Antimetabole, or, at Republican National Convention, language inverts YOU!!

For those of you who like these things, or who survived CL 212, or who can't get enough of political rhetoric: Juliet Lapidos at Slate has a piece on antimetabole, the trendy figure of speech that's all the rage at the RNC. It's like chiasmus on steroids. Example, courtesy of John McCain: "We were elected to change Washington, and we let Washington change us." This blog is about language and style, not politics, so I'll just leave it that.
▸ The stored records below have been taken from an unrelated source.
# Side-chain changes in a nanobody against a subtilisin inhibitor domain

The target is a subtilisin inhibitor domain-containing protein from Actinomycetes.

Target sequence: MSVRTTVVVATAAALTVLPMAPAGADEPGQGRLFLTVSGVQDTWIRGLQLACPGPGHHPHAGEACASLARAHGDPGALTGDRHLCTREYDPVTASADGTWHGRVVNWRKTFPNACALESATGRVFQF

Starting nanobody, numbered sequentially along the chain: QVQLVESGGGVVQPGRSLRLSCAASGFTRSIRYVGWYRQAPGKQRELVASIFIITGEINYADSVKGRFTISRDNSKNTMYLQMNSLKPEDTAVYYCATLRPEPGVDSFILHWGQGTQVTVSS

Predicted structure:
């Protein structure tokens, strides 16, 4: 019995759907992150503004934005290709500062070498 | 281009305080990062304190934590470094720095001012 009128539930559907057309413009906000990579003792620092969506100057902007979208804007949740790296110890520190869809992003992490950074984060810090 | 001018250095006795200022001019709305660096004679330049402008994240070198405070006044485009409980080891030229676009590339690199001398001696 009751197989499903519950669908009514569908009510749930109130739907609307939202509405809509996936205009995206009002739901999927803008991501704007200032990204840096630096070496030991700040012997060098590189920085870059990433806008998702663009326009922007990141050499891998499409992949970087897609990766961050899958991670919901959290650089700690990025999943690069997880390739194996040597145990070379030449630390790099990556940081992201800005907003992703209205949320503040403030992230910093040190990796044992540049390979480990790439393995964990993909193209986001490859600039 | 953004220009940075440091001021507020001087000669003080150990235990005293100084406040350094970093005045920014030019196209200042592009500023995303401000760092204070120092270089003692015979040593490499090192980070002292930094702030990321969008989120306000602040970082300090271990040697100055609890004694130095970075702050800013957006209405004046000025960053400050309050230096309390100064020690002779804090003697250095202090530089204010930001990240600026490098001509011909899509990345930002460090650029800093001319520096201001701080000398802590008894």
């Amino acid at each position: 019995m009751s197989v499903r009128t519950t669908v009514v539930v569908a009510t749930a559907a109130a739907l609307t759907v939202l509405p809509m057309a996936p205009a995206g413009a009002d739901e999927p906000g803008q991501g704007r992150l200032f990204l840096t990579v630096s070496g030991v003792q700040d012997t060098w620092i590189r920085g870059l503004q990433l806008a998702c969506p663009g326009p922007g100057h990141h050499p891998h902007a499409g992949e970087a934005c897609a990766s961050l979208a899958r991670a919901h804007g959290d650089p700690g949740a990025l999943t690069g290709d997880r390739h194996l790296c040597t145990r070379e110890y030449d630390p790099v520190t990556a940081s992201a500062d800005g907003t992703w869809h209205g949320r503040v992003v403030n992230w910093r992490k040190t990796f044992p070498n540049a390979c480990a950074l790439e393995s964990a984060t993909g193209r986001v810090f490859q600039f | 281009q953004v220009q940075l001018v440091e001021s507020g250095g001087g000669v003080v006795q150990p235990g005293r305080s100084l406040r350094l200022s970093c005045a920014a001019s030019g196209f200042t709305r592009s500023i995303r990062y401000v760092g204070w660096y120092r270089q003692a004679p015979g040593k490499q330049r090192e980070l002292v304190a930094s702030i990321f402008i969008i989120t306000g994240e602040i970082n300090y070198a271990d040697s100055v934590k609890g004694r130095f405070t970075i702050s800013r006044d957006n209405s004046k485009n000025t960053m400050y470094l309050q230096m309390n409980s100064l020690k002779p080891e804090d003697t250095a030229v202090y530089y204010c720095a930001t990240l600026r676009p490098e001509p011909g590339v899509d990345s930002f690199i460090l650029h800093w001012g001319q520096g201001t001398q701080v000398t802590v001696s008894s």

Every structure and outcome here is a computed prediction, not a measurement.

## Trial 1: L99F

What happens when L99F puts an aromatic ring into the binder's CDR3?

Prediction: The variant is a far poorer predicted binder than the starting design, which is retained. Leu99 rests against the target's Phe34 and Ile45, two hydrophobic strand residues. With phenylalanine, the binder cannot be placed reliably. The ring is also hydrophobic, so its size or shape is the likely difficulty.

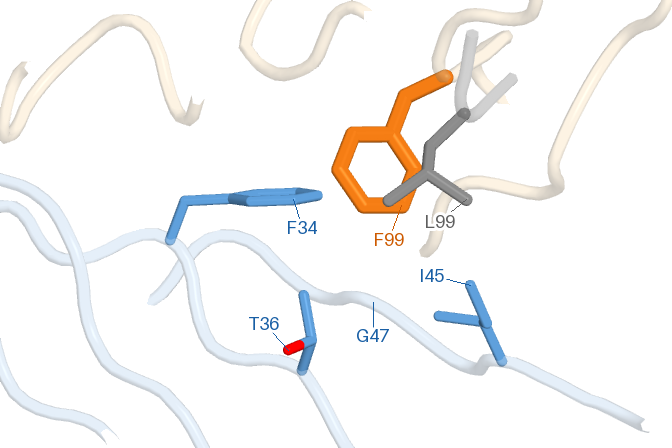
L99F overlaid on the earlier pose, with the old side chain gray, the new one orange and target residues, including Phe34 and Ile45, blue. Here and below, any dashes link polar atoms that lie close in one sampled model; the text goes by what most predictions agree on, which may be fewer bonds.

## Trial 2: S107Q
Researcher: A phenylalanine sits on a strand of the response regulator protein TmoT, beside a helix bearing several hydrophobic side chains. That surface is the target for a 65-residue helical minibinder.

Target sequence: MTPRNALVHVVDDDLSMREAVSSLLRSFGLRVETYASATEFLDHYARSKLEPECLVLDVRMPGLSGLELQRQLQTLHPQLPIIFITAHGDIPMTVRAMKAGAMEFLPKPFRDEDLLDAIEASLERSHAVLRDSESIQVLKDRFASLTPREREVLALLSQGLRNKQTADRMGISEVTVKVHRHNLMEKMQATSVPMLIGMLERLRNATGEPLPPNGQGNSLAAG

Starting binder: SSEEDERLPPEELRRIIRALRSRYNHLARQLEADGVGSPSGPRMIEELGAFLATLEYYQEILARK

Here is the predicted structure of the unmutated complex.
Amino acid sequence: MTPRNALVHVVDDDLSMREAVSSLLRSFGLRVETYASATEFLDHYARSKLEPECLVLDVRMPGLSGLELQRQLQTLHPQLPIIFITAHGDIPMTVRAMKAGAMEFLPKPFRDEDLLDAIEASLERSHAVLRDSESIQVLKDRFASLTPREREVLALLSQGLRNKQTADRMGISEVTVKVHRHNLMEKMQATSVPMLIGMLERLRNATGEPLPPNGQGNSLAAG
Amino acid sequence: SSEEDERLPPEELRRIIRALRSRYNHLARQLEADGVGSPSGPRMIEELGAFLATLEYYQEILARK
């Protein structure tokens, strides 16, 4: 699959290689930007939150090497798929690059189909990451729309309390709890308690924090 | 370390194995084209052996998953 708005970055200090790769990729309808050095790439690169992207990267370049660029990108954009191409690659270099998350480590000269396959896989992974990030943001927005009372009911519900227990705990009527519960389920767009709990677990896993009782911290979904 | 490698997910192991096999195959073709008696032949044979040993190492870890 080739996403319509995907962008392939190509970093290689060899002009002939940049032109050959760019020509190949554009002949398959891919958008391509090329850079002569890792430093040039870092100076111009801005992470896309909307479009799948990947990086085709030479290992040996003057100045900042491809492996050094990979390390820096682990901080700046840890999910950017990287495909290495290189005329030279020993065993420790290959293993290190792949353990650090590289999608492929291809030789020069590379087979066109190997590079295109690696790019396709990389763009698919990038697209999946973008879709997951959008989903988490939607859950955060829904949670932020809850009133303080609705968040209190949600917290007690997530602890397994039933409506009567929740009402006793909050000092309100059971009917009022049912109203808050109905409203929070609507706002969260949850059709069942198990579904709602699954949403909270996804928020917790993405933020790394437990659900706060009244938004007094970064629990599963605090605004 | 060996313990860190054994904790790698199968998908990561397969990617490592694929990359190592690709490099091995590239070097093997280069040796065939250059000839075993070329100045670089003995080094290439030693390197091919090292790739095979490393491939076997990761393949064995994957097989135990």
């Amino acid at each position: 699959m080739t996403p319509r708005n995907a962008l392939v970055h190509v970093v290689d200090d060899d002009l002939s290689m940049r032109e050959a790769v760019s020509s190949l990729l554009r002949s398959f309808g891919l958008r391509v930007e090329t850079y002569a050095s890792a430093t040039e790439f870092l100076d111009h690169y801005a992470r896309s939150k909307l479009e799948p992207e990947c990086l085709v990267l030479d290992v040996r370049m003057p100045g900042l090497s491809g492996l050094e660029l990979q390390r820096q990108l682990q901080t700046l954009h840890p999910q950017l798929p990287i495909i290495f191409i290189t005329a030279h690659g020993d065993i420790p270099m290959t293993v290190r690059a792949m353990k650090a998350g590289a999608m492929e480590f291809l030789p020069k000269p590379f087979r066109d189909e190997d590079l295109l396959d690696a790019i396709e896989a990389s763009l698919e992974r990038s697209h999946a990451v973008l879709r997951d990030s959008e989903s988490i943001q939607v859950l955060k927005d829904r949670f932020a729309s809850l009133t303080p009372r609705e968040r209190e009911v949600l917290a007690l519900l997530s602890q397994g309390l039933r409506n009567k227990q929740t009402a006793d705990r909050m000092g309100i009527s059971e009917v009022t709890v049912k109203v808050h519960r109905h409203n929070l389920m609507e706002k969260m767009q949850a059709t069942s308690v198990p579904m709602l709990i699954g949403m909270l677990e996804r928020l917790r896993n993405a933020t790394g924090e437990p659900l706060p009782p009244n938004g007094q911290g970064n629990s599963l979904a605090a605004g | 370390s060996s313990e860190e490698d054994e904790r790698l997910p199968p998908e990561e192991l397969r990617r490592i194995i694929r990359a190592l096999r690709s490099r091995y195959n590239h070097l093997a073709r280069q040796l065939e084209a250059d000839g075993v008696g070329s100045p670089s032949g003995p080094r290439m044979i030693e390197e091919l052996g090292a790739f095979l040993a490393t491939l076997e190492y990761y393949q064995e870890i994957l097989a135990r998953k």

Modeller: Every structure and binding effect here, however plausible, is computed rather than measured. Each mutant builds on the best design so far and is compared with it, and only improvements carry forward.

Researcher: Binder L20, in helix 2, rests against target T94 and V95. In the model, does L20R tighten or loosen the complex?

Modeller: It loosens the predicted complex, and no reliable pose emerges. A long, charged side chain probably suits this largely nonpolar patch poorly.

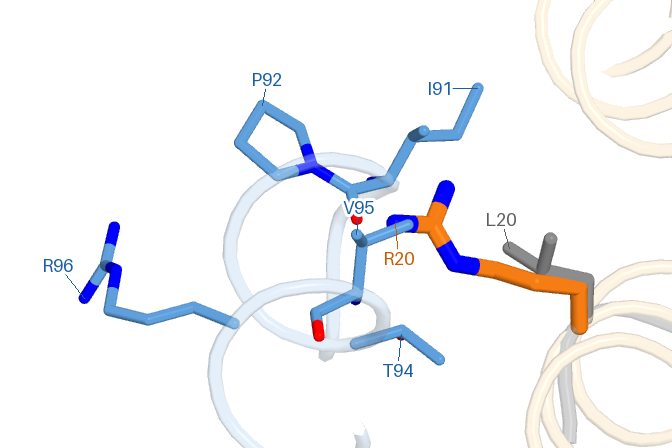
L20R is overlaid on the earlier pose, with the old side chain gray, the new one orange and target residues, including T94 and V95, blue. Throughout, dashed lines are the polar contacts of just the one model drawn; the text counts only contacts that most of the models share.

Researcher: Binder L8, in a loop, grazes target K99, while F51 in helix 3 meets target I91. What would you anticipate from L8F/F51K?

For those of you who grew up during the Cold War, or have loved ones who did, or who remember the heyday of Yakov Smirnoff: google "soviet russia jokes" for much funnier uses of antimetabole in the "Russian Reversal". Example (say it with a fake Russian accent, à la Lampeto in Henderson's translation of Thesmo): "In America, you can always find a party. In Soviet Russia, party finds YOU!!".

Thursday, August 28, 2008

Latin and Greek Treebank Data at Perseus

This is basically a linkdump for my own future reference, but I don't begrudge the project a little (er, very little) extra publicity, either.

A "treebank" is a database of syntactical structures used by linguists. Thanks to a post on the Stoa Consortium, I found out that the Perseus Project is soliciting help in compiling such a database for the numerous Greek and Latin texts that it contains. They suggest that it could be incorporated into a classroom project.

The Stoa Consortium, by the way, is the wave of the future. It is a collaborative effort dedicated to finding ways to integrate technology and classics, and has an open-source attitude.